§ ABOUT THIS EXERCISE: Each line below with the string "charged" should be copied.

══ GIVEN RECORDS

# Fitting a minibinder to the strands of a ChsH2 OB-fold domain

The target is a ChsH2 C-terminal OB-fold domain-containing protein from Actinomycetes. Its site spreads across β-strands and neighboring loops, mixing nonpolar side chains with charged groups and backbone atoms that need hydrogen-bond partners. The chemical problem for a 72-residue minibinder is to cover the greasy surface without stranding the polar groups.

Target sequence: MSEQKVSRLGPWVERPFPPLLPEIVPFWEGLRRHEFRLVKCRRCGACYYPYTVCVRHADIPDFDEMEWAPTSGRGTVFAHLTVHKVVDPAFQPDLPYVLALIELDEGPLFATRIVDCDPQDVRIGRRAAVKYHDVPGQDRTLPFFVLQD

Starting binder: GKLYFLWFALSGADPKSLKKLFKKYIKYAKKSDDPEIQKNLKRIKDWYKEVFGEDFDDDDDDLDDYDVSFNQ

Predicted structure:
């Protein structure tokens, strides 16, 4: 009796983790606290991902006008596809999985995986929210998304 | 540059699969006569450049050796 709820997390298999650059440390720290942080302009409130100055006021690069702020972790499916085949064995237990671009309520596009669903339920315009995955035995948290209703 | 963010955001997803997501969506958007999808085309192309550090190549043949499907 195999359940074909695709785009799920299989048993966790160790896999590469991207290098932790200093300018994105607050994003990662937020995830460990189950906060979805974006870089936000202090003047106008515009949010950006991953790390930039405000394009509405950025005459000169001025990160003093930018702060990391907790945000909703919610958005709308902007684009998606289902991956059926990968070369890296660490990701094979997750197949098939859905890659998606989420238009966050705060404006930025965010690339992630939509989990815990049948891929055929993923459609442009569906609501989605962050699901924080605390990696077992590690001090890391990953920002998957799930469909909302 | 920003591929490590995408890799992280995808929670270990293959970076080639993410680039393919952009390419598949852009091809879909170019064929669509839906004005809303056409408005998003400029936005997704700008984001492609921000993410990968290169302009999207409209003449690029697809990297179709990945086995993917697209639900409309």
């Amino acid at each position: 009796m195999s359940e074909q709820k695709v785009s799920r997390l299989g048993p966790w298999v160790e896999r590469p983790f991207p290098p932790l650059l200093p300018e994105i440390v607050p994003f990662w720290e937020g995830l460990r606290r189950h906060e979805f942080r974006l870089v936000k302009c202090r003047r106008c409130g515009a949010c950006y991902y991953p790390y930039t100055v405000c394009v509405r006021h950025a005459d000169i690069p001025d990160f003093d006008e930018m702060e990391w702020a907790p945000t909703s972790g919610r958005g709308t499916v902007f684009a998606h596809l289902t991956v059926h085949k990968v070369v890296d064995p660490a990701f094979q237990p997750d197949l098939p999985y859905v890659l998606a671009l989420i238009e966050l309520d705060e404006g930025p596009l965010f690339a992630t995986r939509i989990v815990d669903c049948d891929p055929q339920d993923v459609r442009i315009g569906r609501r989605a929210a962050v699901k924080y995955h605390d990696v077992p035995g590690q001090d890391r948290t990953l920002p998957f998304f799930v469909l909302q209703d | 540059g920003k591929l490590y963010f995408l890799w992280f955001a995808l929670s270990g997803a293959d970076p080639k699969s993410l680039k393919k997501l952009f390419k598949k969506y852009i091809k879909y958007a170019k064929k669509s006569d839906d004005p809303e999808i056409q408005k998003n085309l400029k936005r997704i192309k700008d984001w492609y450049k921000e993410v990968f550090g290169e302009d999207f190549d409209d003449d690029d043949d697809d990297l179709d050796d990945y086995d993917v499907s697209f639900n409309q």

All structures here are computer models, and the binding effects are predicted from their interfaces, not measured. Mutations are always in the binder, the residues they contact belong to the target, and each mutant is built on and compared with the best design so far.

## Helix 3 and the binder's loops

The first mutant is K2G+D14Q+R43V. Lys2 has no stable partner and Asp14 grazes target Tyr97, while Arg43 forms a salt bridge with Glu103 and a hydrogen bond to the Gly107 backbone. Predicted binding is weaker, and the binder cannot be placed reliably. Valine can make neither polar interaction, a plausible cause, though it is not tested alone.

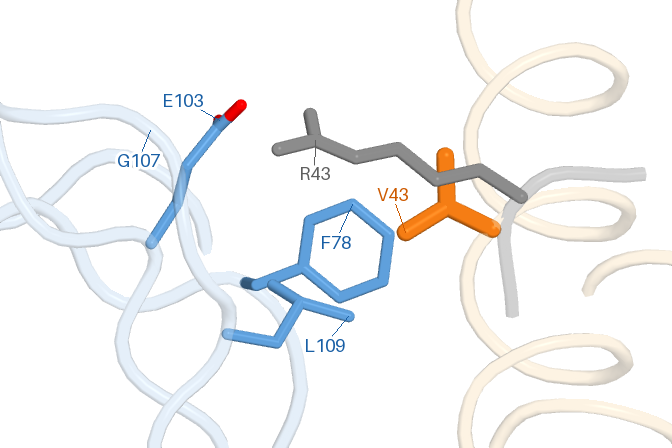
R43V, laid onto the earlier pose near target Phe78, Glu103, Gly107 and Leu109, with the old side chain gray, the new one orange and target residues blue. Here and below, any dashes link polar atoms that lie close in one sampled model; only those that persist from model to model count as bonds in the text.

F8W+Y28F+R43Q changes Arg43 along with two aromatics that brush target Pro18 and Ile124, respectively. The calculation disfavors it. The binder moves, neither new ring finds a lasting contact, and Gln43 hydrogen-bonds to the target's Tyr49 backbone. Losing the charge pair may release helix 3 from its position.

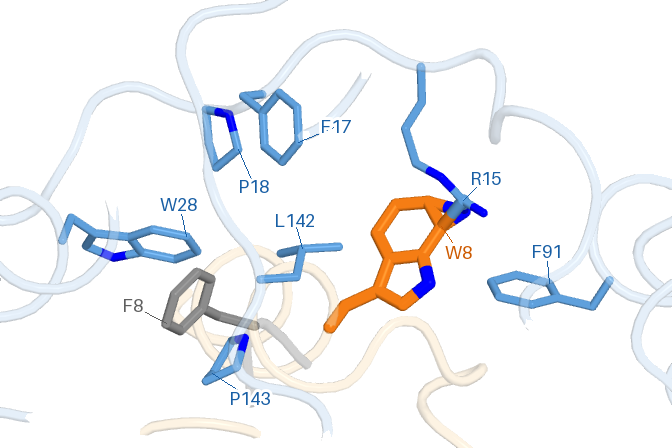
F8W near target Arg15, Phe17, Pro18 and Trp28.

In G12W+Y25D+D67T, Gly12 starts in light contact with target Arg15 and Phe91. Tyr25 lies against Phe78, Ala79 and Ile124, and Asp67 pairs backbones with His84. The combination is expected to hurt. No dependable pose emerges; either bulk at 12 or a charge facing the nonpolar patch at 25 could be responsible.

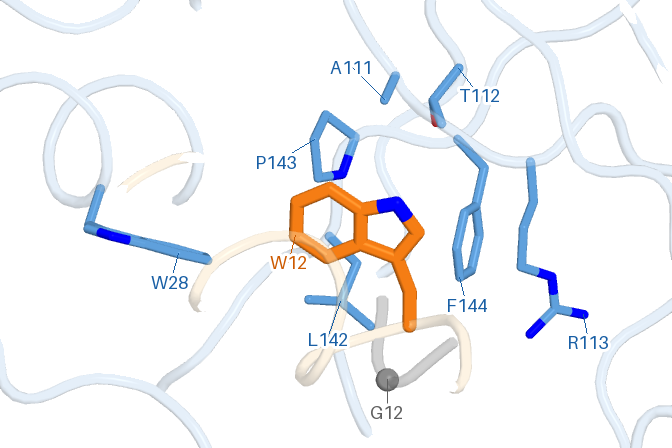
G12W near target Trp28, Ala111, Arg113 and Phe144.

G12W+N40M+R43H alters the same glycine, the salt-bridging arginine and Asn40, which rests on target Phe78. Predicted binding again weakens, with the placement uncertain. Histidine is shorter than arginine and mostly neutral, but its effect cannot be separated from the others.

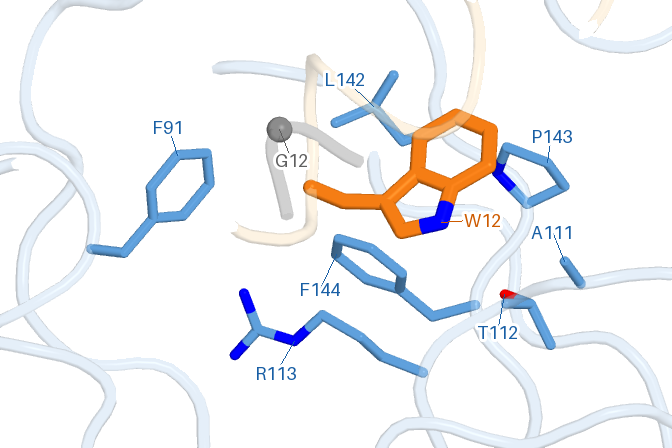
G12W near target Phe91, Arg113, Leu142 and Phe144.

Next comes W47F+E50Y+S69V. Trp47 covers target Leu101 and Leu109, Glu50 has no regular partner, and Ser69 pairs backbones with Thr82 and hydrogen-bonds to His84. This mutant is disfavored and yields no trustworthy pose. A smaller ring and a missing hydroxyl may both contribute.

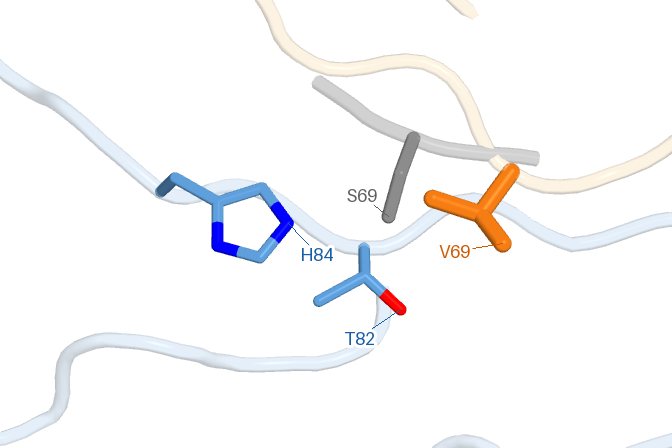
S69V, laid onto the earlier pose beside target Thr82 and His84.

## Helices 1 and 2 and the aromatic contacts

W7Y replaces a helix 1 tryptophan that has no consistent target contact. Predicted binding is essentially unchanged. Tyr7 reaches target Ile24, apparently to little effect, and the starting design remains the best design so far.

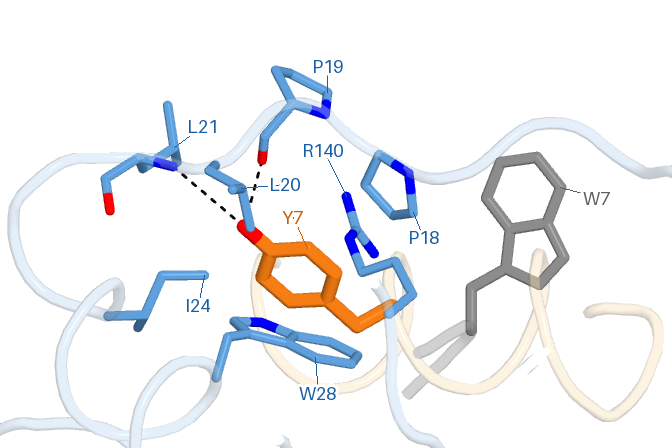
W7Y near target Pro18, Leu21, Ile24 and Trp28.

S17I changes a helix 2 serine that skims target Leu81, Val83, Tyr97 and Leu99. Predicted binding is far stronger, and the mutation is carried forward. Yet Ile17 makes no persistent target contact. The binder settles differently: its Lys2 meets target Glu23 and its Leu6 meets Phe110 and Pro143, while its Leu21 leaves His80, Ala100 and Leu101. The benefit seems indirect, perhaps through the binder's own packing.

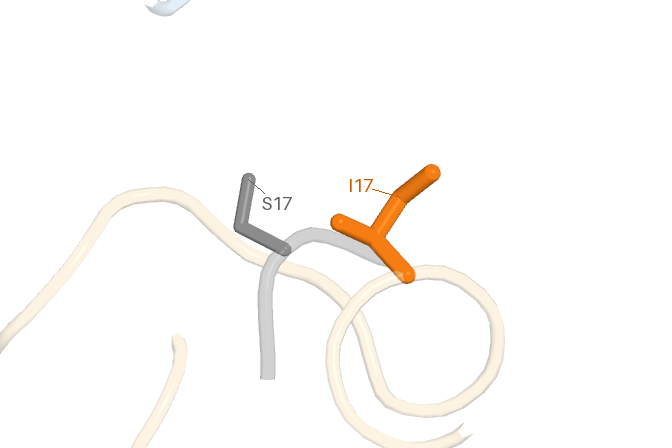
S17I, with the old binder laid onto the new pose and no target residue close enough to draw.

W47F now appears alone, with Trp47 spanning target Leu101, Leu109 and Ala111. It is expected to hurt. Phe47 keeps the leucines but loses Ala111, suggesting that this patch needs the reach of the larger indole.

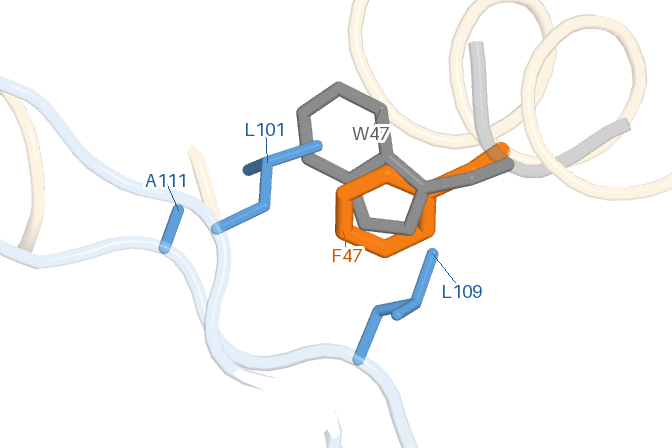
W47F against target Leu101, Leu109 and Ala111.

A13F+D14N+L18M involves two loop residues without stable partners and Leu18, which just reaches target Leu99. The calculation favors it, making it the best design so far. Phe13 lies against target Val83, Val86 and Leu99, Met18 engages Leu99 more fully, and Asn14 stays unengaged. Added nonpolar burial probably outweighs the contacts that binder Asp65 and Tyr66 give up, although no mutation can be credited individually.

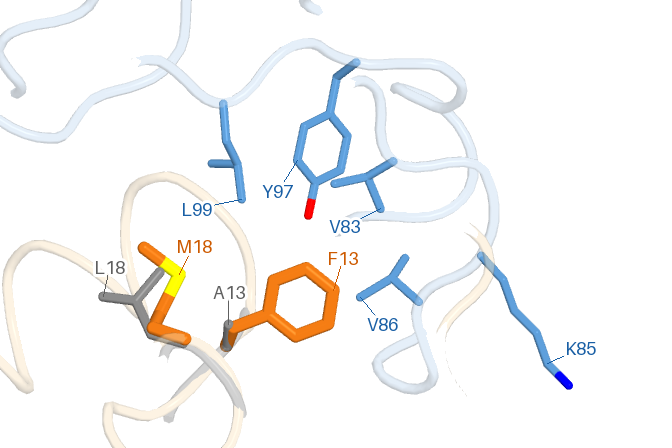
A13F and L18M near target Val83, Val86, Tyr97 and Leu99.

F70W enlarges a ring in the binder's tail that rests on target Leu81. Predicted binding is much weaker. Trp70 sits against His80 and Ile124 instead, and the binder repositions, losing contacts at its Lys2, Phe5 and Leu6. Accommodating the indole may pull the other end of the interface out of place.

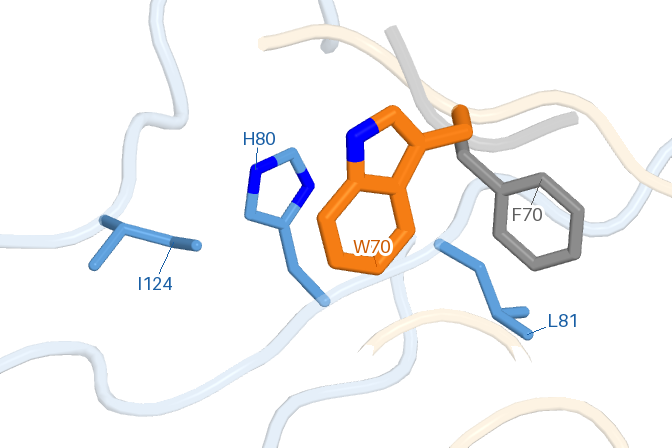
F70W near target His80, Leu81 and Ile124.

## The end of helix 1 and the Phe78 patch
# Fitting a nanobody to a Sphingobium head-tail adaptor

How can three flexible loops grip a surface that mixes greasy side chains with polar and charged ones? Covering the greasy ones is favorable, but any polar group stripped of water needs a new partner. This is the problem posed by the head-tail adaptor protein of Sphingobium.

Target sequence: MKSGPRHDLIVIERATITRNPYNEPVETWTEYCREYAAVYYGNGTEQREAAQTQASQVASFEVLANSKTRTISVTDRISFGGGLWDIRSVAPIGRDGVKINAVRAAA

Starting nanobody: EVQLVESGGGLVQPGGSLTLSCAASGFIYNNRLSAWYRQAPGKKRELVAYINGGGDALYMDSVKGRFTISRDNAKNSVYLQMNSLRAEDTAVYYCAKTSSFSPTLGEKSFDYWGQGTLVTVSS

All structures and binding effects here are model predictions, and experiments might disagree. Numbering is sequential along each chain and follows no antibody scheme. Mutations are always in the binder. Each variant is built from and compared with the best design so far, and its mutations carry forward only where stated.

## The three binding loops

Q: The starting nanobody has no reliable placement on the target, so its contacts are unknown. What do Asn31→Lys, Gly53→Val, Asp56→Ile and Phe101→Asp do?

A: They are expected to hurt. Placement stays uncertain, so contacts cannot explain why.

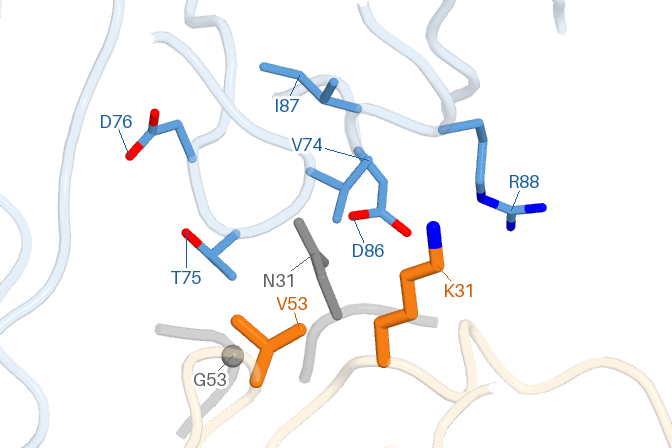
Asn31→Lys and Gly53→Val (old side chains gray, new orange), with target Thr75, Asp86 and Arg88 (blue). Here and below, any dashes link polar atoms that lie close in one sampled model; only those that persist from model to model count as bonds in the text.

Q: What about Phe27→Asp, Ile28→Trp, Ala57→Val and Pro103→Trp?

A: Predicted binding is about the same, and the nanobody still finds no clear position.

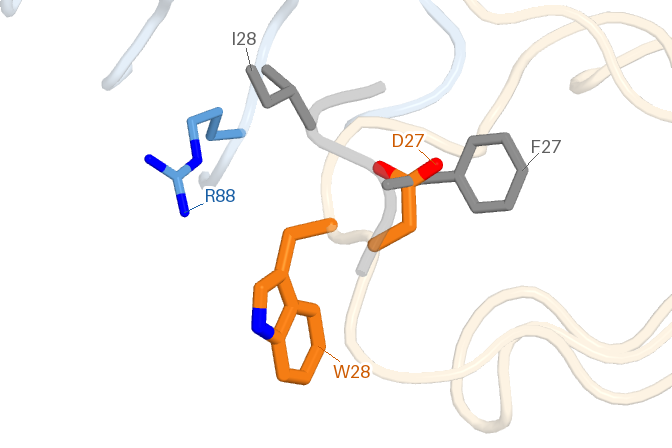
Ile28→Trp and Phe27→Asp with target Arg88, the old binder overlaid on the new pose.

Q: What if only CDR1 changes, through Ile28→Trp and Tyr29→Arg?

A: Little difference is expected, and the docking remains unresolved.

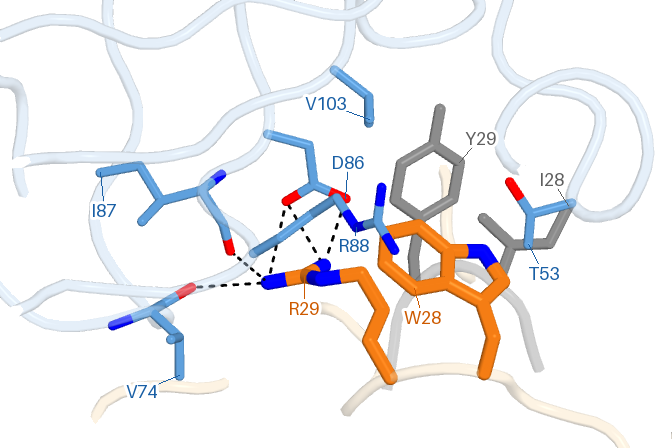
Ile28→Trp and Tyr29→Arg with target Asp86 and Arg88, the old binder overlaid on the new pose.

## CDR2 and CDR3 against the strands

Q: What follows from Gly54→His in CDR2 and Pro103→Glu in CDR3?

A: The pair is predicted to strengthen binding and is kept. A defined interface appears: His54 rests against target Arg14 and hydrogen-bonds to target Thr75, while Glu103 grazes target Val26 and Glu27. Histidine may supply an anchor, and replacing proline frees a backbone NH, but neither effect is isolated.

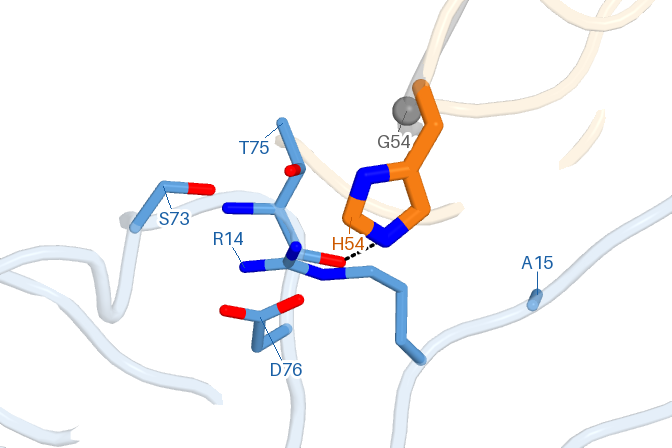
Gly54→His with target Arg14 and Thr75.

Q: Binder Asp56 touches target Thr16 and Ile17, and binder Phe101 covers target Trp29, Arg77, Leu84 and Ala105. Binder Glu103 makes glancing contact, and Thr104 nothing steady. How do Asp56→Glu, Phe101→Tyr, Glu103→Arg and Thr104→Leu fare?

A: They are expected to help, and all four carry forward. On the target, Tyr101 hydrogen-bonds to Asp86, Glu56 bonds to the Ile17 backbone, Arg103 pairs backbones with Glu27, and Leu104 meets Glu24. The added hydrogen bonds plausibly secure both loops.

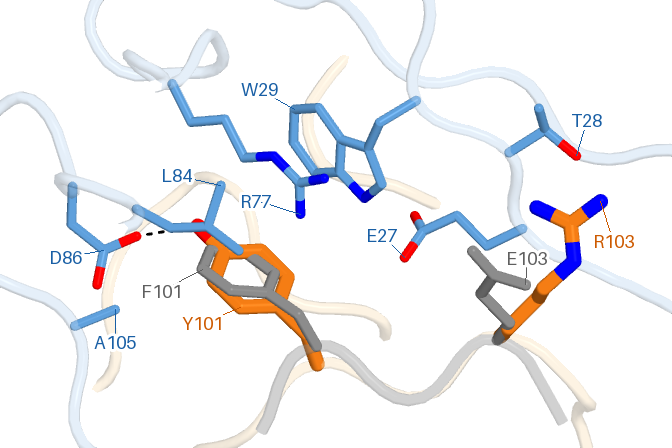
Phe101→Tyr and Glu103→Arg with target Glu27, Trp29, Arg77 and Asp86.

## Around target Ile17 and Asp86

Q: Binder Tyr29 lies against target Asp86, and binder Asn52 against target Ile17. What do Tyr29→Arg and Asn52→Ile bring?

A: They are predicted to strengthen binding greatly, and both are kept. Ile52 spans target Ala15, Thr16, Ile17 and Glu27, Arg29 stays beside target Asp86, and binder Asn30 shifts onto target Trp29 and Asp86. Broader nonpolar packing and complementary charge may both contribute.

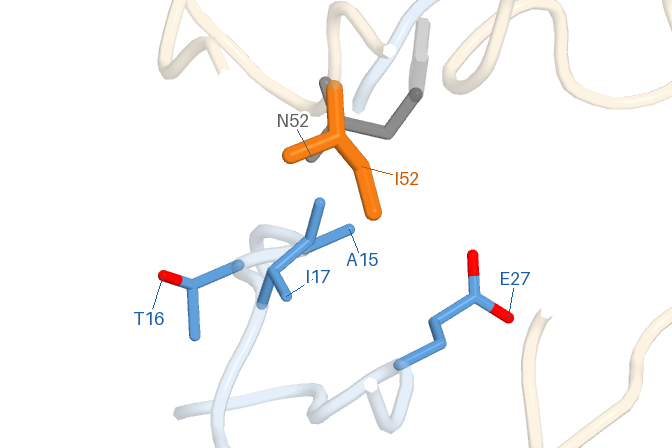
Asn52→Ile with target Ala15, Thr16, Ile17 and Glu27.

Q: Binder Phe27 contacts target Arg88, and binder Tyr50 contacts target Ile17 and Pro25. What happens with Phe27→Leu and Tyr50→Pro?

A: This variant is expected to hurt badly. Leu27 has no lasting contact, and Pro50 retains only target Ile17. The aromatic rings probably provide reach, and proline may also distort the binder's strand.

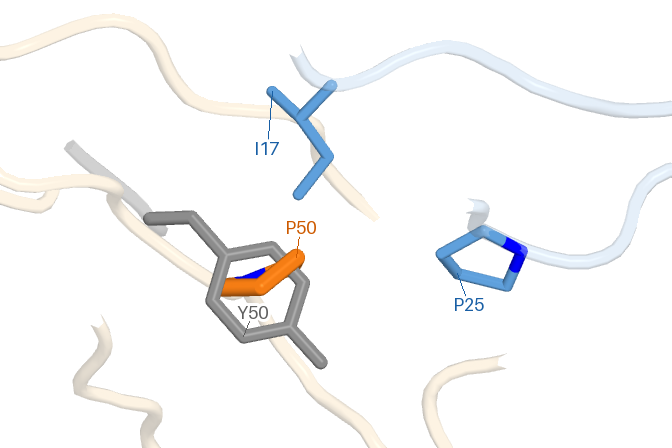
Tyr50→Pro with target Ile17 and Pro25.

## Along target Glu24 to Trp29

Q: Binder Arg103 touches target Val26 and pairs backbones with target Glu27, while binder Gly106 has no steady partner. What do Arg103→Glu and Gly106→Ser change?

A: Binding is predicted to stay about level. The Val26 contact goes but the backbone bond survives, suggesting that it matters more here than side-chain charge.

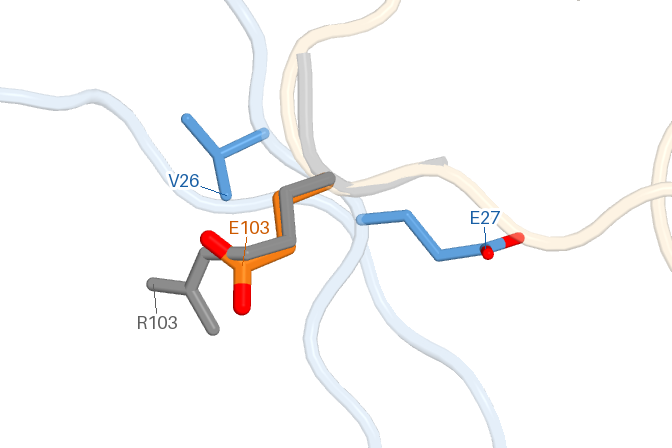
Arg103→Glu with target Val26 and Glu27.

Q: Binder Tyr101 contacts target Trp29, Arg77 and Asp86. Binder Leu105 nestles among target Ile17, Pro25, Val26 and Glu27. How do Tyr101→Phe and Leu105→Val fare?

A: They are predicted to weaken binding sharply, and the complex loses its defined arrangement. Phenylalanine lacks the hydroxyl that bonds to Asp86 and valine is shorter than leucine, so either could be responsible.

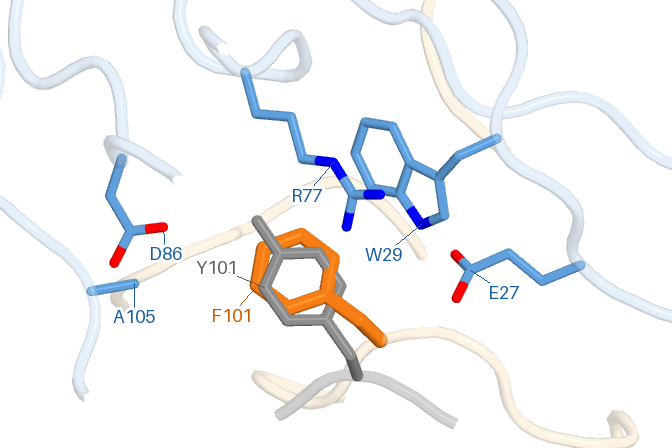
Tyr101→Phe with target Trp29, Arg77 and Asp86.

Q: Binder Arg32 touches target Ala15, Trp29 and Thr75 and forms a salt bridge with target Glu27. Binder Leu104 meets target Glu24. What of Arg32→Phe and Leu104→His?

════

§ TASK RESPONSE:
The target is a ChsH2 C-terminal OB-fold domain-containing protein from Actinomycetes. Its site spreads across β-strands and neighboring loops, mixing nonpolar side chains with charged groups and backbone atoms that need hydrogen-bond partners. The chemical problem for a 72-residue minibinder is to cover the greasy surface without stranding the polar groups.
How can three flexible loops grip a surface that mixes greasy side chains with polar and charged ones? Covering the greasy ones is favorable, but any polar group stripped of water needs a new partner. This is the problem posed by the head-tail adaptor protein of Sphingobium.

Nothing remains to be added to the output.